Your goal: Each line below containing the word "DIQMTQSPSTLSASVGDRVTITCRASRDIKSLLAWYQQKPGKAPKLLIYLADDLASGVPSRFSGSGSGTEFTLTISSLQPDDFATYYCQQEFDVLHFTFGGGTKVEIK" needs to be shown.

Data provided below:

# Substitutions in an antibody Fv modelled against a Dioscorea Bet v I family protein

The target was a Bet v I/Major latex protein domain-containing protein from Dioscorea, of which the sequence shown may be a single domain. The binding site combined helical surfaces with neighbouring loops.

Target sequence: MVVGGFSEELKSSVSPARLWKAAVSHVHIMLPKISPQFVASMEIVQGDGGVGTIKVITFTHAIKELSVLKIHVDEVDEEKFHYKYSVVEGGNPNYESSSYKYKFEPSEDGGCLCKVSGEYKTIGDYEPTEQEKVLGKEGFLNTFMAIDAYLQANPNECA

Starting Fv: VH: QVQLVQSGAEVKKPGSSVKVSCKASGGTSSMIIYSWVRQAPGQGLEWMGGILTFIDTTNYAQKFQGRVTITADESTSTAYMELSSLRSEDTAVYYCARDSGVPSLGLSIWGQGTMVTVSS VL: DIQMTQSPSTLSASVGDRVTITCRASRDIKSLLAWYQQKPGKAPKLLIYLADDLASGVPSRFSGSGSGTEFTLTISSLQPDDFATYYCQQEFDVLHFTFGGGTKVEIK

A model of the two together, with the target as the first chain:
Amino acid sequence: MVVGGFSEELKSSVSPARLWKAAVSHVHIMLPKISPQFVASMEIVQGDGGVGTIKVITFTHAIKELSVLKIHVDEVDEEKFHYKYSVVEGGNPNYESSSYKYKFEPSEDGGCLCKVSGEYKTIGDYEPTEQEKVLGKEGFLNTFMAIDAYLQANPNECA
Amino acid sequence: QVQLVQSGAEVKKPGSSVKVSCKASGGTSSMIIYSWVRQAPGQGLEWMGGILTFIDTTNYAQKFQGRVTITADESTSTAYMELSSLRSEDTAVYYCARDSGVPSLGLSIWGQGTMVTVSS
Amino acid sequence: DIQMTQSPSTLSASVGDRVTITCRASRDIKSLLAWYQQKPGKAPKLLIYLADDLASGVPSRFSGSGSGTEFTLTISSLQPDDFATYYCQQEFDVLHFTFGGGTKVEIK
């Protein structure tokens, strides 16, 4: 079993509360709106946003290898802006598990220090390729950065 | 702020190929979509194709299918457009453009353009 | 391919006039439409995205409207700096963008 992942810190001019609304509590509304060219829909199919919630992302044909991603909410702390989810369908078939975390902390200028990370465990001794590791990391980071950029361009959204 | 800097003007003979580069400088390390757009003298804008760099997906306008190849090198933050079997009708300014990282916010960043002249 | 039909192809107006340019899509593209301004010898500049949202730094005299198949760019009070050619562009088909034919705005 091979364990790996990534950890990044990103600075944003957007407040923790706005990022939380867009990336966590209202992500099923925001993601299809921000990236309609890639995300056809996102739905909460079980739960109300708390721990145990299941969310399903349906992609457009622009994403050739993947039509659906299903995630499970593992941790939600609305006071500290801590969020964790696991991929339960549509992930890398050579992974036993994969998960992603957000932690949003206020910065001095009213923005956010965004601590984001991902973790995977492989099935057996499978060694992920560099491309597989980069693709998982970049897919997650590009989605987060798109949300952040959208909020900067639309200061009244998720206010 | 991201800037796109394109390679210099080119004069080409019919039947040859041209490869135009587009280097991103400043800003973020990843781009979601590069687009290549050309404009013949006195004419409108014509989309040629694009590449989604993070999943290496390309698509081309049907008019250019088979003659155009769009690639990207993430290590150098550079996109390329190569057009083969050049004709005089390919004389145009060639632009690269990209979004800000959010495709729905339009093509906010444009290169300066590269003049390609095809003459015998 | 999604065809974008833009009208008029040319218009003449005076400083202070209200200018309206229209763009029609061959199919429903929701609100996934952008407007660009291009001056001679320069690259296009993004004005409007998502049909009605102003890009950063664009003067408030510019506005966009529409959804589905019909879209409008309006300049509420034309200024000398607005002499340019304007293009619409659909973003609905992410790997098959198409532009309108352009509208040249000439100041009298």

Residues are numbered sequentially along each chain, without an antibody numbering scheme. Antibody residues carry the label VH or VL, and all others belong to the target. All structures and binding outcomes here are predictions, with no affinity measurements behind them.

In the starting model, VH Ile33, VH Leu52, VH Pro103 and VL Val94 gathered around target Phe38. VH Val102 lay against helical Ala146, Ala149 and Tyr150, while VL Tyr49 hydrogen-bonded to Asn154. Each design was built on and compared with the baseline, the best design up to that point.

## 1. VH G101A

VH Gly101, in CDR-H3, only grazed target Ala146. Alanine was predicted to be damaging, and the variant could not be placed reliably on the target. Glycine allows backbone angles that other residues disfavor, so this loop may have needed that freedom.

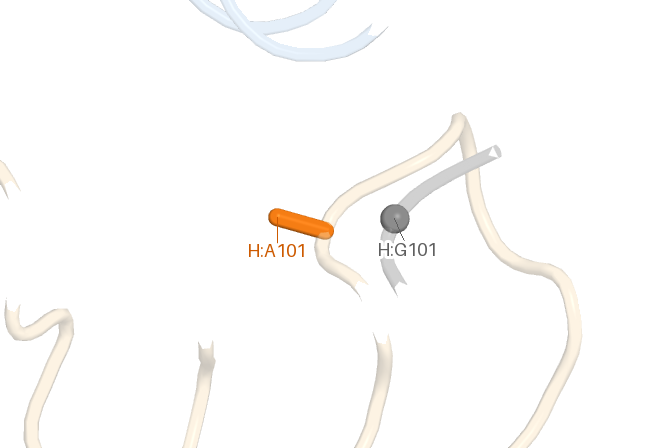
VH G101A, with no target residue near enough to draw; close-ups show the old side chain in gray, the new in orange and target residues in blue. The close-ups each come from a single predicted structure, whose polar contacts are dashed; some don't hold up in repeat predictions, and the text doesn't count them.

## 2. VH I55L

End of Data provided.

Response below:
Starting Fv: VH: QVQLVQSGAEVKKPGSSVKVSCKASGGTSSMIIYSWVRQAPGQGLEWMGGILTFIDTTNYAQKFQGRVTITADESTSTAYMELSSLRSEDTAVYYCARDSGVPSLGLSIWGQGTMVTVSS VL: DIQMTQSPSTLSASVGDRVTITCRASRDIKSLLAWYQQKPGKAPKLLIYLADDLASGVPSRFSGSGSGTEFTLTISSLQPDDFATYYCQQEFDVLHFTFGGGTKVEIK
Amino acid sequence: DIQMTQSPSTLSASVGDRVTITCRASRDIKSLLAWYQQKPGKAPKLLIYLADDLASGVPSRFSGSGSGTEFTLTISSLQPDDFATYYCQQEFDVLHFTFGGGTKVEIK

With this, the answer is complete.